Mais comme déjà pour Segalen il y a cent ans, un parfum de mélancolie peut nous envelopper face à la crainte de voir disparaître la diversité. Dans notre monde globalisé, les distances se sont rétractées et l'uniformisation semble irrésistible ; incontestablement cette «saveur du Divers» s'affadit, les particularités paraissent vouées à la dissolution. La marche du monde peut ainsi nous effrayer, pousser au repli sur la petite patrie et, dans le même mouvement, accréditer l'idée de choc des civilisations.
Cette année, selon le projet culturel qui inspire la programmation de Chemins du patrimoine en Finistère et place en son coeur la diversité culturelle, l'exposition Rencontres en Polynésie, Victor Segalen et l'exotisme présentée à Daoulas s'est nourrie des pages étonnamment modernes qui composent notamment l'Essai sur l'exotisme, pour explorer cette relation à l'autre différent qui est - convenons-en, réellement ou virtuellement - désormais notre voisin immédiat.
N'est-il pas pertinent d'aborder en Bretagne, cette question de la diversité culturelle alors que tant d'expressions singulières y perdurent comme la langue ou, mieux encore, affichent une vitalité unique comme la musique traditionnelle ? Et même si le contexte a changé, le temps n'étant plus au triomphe de l'Occident mais à la peur de son déclassement, qui mieux que le Breton Victor Segalen peut nous servir de guide dans cette acceptation/ acception de la diversité ? En effet, en ce tournant du siècle, bien peu nombreux étaient les contestataires du «devoir de civilisation» dont la Troisième République comme l'Empire britannique avait fait le «fardeau de l'homme blanc» nécessaire - justification morale de la colonisation -, pour reprendre l'expression de Kipling.

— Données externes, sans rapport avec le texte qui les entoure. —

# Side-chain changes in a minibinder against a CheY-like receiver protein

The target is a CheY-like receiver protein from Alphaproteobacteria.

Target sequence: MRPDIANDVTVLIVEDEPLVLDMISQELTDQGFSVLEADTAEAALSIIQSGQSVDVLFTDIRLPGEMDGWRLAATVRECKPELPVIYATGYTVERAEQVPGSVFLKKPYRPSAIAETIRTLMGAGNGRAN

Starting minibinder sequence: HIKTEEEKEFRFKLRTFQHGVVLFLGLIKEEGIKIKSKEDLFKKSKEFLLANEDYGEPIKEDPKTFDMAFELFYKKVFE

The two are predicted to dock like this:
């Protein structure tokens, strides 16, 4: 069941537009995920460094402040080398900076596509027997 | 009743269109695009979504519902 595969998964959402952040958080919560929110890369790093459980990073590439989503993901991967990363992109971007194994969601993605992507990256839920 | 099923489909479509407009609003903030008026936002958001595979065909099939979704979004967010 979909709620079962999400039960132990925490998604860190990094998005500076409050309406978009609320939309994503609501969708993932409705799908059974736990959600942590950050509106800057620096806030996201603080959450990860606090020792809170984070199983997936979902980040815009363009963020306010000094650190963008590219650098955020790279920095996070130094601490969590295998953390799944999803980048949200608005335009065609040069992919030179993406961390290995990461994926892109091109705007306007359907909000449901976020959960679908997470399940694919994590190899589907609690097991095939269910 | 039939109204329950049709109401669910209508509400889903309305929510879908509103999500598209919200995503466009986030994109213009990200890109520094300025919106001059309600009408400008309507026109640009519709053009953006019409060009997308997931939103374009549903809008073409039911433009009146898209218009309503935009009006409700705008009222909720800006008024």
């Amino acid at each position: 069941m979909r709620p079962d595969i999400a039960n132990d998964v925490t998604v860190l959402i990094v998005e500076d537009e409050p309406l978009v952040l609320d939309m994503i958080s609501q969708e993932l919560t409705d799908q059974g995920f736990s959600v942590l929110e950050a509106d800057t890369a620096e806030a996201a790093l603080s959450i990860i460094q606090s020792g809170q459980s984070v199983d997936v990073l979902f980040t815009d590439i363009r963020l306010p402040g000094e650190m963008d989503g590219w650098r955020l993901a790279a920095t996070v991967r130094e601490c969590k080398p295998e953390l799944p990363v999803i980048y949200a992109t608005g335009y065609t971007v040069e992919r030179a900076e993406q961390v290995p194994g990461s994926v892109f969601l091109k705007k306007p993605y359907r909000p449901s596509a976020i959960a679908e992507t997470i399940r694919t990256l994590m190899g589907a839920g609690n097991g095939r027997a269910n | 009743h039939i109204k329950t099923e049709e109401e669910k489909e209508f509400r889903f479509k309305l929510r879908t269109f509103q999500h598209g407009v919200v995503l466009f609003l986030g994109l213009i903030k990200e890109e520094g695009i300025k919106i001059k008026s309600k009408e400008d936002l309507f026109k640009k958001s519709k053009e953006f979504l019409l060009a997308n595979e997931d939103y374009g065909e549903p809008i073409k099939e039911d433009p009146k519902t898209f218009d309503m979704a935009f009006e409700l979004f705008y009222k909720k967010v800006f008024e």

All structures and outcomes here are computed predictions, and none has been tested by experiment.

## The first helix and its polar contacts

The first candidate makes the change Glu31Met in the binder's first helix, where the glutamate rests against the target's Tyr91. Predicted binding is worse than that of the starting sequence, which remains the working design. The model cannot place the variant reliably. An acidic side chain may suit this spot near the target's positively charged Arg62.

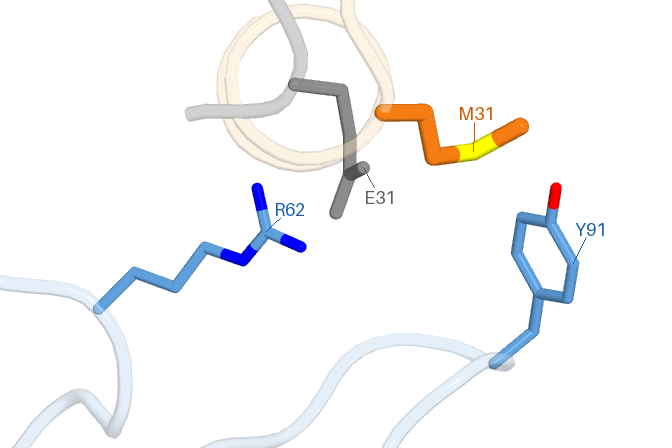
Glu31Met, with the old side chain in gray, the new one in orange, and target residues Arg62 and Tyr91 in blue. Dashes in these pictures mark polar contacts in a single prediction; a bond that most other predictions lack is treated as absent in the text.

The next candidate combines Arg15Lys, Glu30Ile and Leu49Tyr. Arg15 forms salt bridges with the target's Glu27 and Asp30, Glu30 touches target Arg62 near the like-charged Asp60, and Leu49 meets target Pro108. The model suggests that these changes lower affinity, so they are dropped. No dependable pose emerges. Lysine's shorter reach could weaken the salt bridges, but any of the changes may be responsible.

En premier lieu, Segalen voit dans l'Autre notre égal absolu et appelle à la réciprocité pour nous faire admettre que l'étrangeté du regard porté sur lui vaut des deux côtés, de celui qui regarde comme de celui qui est regardé. À défaut d'être un touriste antipodique, le choc du visiteur de Daoulas, face aux objets exposés, lui dira un peu de cette étrangeté. Mais, aujourd'hui, il faut aller au-delà. La rupture littéraire et poétique qu'instaure Segalen dans notre regard sur le Divers nous livre certes les antidotes aux clichés et stéréotypes qui brouillent notre regard, mais elle nous dit aussi combien la différence est irréductible et appelle un travail sur nous-mêmes pour l'accepter.
Quel meilleur viatique, le lecteur de Segalen ou le visiteur de l'exposition pourrait-il trouver pour comprendre cet ordre du monde qui se dessine et admettre que, si les différences séparent, elles rapprochent aussi ? Comme Édouard Glissant le révèle, le secret étant de ne renier ni soi-même ni sa culture : «Le Divers n'est donné à chacun que comme une relation, non comme un absolu pouvoir ni une unique possession. Le divers renaît quand les hommes se diversifient concrètement dans leurs libertés différentes. Alors il n'exige plus que l'on renonce à soi. L'Autre est en moi, parce que je suis moi.» (Édouard Glissant, L'Intention poétique.)